Source material:
——

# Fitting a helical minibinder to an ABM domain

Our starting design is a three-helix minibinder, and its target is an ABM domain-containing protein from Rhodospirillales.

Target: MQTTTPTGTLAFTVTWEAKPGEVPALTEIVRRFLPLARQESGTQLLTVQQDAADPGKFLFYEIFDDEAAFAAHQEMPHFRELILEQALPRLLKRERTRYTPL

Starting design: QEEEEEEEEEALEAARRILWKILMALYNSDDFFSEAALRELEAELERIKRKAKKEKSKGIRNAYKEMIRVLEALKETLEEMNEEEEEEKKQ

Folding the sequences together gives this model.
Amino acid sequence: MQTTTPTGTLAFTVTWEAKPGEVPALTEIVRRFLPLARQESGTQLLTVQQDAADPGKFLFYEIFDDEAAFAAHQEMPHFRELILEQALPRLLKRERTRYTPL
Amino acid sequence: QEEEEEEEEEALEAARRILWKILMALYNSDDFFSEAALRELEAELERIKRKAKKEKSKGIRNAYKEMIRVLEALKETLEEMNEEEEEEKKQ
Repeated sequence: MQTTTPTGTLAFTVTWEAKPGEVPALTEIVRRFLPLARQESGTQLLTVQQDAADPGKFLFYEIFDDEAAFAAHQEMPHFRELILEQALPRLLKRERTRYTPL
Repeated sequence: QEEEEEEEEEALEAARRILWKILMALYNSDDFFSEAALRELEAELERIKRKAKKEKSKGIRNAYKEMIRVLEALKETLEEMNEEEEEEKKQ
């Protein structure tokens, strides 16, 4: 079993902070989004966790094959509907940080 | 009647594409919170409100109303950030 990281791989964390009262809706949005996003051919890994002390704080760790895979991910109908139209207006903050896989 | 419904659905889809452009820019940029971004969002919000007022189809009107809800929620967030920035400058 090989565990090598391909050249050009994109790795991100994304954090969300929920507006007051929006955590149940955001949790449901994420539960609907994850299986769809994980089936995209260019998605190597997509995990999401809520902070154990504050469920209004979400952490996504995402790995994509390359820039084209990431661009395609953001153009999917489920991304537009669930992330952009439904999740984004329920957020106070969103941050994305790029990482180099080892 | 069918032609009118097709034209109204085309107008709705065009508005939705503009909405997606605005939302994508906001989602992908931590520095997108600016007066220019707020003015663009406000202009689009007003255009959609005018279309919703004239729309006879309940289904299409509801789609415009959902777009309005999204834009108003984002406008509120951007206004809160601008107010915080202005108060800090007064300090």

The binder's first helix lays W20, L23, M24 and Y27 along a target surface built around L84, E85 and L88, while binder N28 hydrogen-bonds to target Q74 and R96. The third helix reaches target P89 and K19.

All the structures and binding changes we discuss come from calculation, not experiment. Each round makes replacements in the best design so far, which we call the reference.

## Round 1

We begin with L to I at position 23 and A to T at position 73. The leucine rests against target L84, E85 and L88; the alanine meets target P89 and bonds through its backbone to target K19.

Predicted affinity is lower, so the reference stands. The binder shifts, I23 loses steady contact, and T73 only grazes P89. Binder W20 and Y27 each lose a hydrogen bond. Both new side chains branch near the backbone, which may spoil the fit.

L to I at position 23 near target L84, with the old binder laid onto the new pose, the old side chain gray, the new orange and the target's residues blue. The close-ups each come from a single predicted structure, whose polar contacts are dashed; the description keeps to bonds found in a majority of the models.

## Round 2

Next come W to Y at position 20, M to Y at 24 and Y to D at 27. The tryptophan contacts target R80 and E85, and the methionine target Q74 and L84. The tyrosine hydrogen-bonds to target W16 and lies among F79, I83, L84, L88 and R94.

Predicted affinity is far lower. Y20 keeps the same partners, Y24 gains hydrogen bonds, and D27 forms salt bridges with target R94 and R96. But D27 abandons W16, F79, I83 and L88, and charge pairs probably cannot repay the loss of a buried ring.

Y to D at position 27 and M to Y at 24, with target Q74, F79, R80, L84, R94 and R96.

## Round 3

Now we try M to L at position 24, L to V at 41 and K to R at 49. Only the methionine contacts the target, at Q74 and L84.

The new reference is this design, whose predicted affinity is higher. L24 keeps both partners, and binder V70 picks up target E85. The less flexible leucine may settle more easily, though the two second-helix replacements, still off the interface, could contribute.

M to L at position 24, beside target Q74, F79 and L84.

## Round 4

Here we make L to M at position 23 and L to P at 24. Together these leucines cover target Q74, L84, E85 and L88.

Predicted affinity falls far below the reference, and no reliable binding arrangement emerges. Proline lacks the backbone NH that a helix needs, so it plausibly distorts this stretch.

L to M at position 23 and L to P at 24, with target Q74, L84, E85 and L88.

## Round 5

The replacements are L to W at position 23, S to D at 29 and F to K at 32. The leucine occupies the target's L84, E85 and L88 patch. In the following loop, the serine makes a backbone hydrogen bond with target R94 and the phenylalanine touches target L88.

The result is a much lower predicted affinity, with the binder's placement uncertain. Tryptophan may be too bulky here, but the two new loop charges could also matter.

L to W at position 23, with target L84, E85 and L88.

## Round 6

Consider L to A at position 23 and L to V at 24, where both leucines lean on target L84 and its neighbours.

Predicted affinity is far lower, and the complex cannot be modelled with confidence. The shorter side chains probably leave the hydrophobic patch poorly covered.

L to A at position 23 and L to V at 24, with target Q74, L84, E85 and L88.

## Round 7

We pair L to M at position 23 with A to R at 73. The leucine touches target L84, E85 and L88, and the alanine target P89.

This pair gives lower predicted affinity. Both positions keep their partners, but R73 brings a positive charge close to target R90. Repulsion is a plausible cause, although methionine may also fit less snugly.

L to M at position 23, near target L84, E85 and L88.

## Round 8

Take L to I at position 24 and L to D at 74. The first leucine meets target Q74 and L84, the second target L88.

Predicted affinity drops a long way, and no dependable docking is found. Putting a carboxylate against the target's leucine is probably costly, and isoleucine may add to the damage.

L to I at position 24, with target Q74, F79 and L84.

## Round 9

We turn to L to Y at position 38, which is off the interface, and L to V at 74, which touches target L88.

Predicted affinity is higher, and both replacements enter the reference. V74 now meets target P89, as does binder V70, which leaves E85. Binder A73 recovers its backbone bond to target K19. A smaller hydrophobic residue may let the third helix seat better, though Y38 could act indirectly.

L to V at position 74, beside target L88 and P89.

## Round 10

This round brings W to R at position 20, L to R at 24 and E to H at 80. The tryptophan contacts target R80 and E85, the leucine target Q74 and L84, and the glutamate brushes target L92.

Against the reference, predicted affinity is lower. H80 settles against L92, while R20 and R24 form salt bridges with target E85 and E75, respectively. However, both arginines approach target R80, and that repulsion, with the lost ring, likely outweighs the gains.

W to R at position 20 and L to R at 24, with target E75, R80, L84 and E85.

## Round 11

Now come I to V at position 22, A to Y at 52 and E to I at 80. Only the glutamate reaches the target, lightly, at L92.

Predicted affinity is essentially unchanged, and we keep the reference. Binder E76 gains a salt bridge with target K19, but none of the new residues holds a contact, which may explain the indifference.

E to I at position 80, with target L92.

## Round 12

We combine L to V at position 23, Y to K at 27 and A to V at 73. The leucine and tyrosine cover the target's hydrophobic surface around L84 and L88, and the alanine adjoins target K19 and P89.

——

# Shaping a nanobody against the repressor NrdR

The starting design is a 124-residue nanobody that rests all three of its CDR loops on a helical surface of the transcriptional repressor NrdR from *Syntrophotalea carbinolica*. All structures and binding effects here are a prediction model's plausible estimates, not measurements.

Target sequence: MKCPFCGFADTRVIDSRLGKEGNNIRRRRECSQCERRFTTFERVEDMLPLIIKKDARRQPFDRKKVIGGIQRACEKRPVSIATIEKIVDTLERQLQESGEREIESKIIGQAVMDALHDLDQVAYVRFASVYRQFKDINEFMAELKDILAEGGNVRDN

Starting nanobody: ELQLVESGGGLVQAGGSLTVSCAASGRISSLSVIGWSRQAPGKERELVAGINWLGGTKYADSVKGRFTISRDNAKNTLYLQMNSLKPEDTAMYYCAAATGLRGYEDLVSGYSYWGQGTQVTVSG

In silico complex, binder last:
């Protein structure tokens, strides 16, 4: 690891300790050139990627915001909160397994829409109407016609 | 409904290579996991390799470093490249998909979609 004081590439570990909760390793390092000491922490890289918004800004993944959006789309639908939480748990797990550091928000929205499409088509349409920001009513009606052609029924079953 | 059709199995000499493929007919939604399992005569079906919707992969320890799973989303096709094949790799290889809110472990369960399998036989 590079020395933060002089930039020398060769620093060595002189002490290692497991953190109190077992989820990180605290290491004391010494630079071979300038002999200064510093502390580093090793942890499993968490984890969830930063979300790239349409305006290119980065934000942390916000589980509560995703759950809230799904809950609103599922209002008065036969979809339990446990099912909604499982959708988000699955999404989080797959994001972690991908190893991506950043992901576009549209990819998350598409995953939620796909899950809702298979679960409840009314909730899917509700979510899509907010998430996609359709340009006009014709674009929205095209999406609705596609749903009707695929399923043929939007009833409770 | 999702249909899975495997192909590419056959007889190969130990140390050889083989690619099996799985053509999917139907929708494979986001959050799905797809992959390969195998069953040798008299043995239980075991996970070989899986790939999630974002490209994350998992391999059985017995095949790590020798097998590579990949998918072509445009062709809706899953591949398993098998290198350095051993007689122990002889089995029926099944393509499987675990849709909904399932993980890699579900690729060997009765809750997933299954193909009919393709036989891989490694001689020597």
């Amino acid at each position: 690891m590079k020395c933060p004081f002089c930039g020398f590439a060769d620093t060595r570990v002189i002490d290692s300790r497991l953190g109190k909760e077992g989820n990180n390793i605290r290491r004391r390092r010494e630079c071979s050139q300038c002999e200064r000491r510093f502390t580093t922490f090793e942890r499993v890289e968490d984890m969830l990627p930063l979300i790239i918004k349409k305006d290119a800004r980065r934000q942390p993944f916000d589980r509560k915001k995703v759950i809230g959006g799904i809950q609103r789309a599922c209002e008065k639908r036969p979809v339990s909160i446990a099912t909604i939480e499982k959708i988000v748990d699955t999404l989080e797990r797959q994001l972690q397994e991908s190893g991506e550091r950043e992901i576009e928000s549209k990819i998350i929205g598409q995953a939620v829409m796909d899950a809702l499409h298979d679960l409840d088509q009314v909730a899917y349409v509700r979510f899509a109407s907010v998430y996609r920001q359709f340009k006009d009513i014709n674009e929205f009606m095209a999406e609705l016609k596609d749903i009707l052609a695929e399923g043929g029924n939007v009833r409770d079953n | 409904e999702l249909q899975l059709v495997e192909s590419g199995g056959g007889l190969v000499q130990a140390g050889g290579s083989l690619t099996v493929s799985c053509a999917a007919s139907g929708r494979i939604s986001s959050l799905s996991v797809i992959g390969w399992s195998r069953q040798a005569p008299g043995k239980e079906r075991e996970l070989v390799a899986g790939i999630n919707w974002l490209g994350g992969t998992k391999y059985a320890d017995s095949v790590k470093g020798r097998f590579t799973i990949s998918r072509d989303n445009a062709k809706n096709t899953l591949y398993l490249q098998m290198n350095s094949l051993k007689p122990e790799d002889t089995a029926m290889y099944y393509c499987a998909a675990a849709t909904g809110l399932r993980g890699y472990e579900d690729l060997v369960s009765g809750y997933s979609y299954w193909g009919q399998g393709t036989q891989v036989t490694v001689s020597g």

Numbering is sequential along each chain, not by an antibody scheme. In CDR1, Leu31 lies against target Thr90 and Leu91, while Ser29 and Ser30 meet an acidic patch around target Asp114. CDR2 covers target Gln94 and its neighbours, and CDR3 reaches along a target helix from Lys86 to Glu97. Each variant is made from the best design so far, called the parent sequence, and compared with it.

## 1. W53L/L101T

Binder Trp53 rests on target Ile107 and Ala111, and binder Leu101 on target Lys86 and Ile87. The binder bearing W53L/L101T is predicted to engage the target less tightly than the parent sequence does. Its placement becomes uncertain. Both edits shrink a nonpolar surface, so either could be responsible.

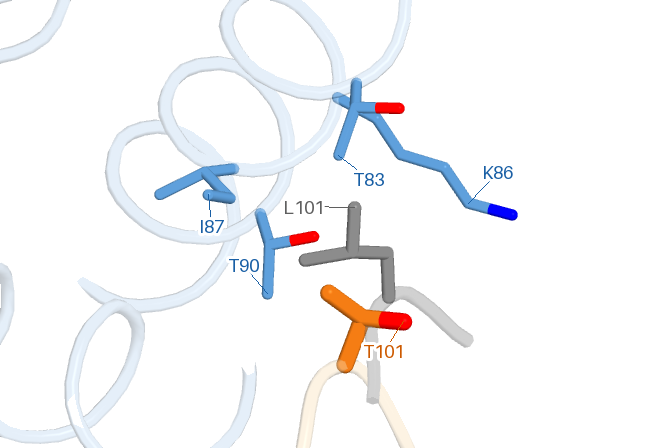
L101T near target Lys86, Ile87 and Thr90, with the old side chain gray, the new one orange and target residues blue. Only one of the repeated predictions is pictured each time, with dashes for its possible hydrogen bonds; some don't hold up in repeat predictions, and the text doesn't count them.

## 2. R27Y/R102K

——

Required work: Would you show each line of the listing above that has the string "also"?

Answer to the exercise:
The result is a much lower predicted affinity, with the binder's placement uncertain. Tryptophan may be too bulky here, but the two new loop charges could also matter.
This pair gives lower predicted affinity. Both positions keep their partners, but R73 brings a positive charge close to target R90. Repulsion is a plausible cause, although methionine may also fit less snugly.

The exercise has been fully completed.